Thompson had some decent snaps as the fourth running back, but also earned an unsportsmanlike conduct penalty for getting in the face of a defender after a play. It could be argued that it was a soft call, but head coach Andy Reid demands discipline. I imagine the 15-yard penalty didn’t help Thompson’s chances at beating out McKinnon.
The Chiefs could keep four backs — but I believe that they’ll stay at three. Saturday widened the gap between McKinnon and Thompson on the depth chart.
Jody Fortson vs. Blake Bell vs. Michael Burton
Along with a decision about how many running backs to keep, the Chiefs have another tough decision between the tight end and fullback positions: would the team keep four tight ends, sacrificing a traditional fullback in Michael Burton to do so?
They could if they believe a blocking specialist like Blake Bell can be a fullback when the offense needs to have one — and then have three other tight ends with receiving upside: Travis Kelce, Noah Gray and Jody Fortson. The team has already set a precedent for having receiving talent available from a fourth tight end: Ricky Seals-Jones, who stuck on the roster all of last season — even though he didn’t make an impact.

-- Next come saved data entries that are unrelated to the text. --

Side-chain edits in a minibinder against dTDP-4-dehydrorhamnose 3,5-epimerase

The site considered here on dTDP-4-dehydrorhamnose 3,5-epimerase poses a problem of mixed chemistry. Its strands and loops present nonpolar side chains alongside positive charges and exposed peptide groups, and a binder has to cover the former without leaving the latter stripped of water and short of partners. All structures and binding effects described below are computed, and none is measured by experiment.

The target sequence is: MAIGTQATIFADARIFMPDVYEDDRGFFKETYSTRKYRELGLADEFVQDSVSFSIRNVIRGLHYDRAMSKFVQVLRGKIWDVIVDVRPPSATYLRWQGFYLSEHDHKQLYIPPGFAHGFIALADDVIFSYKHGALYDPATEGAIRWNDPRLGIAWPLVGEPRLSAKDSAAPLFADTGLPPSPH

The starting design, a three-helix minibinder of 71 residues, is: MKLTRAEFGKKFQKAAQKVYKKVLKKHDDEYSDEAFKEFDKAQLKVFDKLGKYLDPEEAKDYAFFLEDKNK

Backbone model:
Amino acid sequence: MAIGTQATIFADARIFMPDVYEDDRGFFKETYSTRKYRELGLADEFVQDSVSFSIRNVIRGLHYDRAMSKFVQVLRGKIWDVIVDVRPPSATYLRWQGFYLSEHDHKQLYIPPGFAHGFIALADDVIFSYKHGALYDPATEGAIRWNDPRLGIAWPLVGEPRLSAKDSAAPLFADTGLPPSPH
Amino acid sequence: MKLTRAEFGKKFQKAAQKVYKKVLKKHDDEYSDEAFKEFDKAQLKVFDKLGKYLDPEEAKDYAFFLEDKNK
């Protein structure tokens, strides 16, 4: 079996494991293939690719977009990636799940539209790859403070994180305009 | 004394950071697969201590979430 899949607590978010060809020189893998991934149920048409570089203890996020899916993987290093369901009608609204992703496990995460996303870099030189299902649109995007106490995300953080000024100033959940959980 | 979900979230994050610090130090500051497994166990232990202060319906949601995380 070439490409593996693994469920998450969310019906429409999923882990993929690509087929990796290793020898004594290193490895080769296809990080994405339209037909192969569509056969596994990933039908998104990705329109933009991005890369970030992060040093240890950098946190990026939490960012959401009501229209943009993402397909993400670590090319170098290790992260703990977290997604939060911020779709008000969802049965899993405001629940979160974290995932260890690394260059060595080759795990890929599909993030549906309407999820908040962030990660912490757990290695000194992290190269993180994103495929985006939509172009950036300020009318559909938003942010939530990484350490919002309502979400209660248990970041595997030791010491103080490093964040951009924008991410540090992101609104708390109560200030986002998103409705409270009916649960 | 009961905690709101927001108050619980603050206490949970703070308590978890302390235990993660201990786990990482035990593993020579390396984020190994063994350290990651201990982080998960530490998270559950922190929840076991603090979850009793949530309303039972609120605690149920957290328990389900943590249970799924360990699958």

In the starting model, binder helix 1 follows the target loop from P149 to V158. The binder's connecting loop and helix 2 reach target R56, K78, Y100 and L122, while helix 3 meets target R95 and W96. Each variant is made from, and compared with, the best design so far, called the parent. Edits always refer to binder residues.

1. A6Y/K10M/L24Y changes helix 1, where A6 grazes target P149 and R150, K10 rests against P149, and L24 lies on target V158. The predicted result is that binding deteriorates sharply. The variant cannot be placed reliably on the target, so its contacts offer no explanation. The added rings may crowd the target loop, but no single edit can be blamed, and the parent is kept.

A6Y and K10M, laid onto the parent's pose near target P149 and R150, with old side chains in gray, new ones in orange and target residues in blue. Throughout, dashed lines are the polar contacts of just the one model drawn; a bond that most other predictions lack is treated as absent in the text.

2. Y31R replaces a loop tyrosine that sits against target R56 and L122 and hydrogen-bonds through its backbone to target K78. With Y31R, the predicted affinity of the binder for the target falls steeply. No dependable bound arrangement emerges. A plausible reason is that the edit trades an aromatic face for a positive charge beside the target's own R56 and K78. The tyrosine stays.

If the team does want to keep Burton, could the three tight ends be Kelce, Gray, and Fortson? Gray has been a better blocker at camp than some expected. Perhaps the team might sacrifice a drop-off in blocking from Bell to Gray in order to raise the ceiling of the position group’s receiving ability.
Alex Okafor vs. Tim Ward
According to Talon Graff in the instant analysis he and I posted after the preseason opener, Tim Ward was the defensive player of Saturday’s game. He had two sacks — one of them happening when he got a great jump off the snap. When you break down the defensive end position — and factor in Chris Jones — Ward might be the seventh player on the list; a standard roster projection would have the Chiefs keeping six.
Ward’s flashy performances in preseason Week 1 (and Week 17 last season) could make him a candidate to be picked off the waiver wire if the team cut him with hopes of putting him back on the practice squad.
If veteran Alex Okafor continues to be hobbled by injuries, could Ward make the case to stay on the roster while Okafor is the odd man out? Okafor could also be a candidate for injured reserve — so the team might maneuver a way to get Okafor on IR, keeping both around the team.